Italy recorded lowest weekly coronavirus mortality rates

Italy has extended its lockdown until 13 April but recorded its lowest death toll in more than a week, reinforcing indications that the coronavirus epidemic both there and in Spain may be reaching a plateau.

“Experts say we are on the right track and the drastic measures we have taken are starting to yield results,” said the health minister, Roberto Speranza. He warned, though, that it would be “unforgivable to assume this was a definitive defeat” of Covid-19 and it would be “a long battle”.

Italy’s civil protection authority announced on Wednesday that the country’s tally – already the highest in the world – had climbed by 727 deaths to 13,155, and that the number of confirmed infections, including deaths, recovered and current cases, had risen by 4,782, taking the total to 110,574.

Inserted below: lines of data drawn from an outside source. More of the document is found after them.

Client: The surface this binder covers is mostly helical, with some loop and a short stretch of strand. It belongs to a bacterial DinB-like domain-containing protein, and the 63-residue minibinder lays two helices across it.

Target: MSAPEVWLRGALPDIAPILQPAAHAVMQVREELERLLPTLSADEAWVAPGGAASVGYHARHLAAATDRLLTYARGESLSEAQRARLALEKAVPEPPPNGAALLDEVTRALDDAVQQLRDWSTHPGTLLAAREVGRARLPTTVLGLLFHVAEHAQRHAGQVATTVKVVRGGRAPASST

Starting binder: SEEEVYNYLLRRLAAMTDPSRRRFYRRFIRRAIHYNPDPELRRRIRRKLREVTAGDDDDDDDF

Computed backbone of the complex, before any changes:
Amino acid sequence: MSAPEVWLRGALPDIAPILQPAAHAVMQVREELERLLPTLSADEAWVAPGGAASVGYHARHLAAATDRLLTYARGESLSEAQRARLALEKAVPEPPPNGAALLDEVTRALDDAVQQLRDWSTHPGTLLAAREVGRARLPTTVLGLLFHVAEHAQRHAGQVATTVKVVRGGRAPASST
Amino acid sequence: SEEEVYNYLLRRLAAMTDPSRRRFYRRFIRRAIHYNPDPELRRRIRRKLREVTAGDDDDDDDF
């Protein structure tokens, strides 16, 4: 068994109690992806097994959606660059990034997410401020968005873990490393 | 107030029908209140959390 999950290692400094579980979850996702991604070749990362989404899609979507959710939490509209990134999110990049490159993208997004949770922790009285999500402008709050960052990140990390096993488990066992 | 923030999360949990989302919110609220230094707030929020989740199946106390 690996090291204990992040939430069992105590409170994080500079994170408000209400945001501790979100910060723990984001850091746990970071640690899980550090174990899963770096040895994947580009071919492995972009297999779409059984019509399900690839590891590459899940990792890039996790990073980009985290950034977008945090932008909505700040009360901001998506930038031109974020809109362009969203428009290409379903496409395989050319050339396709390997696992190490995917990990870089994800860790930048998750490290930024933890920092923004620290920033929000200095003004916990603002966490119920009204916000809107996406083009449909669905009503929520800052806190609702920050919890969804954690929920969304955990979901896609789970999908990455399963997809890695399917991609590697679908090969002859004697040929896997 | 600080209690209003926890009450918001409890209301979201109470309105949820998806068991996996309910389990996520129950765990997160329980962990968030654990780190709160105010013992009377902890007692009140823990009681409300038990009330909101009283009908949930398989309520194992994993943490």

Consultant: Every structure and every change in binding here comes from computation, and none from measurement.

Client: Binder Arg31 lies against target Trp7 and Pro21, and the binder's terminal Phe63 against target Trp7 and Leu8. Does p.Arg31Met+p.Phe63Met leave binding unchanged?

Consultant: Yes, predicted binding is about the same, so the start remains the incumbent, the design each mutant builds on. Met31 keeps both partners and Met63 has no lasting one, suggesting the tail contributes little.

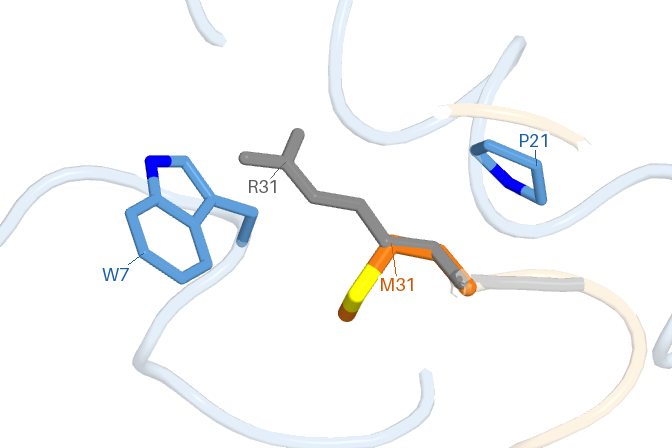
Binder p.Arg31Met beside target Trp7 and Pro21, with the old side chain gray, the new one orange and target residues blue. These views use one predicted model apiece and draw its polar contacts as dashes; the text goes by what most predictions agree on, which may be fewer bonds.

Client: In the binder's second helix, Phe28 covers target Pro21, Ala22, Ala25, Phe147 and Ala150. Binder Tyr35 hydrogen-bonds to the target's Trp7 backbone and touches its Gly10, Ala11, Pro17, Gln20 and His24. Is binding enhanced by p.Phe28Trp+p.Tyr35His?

But the daily rise in the number of deaths was sharply down on Tuesday’s figure of 837, and the 2,937 new active cases represented an increase of 3.8% – more than the previous day, but confirming a declining trend. Two weeks ago, infections were rising at between three and four times that rate.

“The curve tells us that we’re at a plateau,” Silvio Brusaferro, the president of Italy’s Higher Health Institute (ISS), said earlier on Wednesday. “That doesn’t mean we’ve hit the peak and that it’s over, but that we must start the descent … by applying the measures in force.”

According to the Johns Hopkins University tracker, the pandemic has infected more than 870,000 people worldwide and killed more than 43,000. Nearly half the world’s population are living under some form of requested or mandatory confinement.

While China, where the outbreak originated, continues to report almost no domestic transmissions, a US intelligence report to the White House suggested Beijing was underreporting the numbers of both total cases and deaths the country has suffered.

Three unnamed security officials told Bloomberg the secret report alleged that China’s reporting of virus data was intentionally incomplete, and two of them said the report concluded that China’s numbers were fake. Deborah Birx, the state department immunologist advising the White House, said on Tuesday she thought that “probably we were missing a significant amount of the data, now that what we see happened to Italy and see what happened to Spain”.

Spain, which crossed the threshold of 100,000 confirmed cases on Wednesday and reported another record single-day death toll of 864, is now following a similar pattern to Italy, with officials saying on Wednesday they were starting to see a “trend change”. The two countries have the highest global death tolls in the pandemic.

Between 15 and 25 March, new cases in Spain were growing at a rate of 20% a day. From 25 March, that rate dropped to 12% and lower. María José Sierra of Spain’s centre for health emergencies said the latest figures indicated the increase in new cases was continuing to level out.

“Generally speaking, we can say that yesterday’s rise in cases, which was around 8%, tells us that we’re carrying on in the stabilisation phase of the pandemic,” Sierra told a press conference.

In the US, meanwhile, deaths from the coronavirus topped 1,000 in New York City as authorities warned that the worst was yet to come, while Florida officials were locked in a standoff with two cruise ships steaming toward the coast.

In California, the number of people being taken to hospital nearly doubled over the past four days and the number of intensive care patients tripled. US deaths, which have exceeded those in China, could reach 240,000, according to the White House, with Donald Trump warning the country should expect a “very, very painful two weeks”.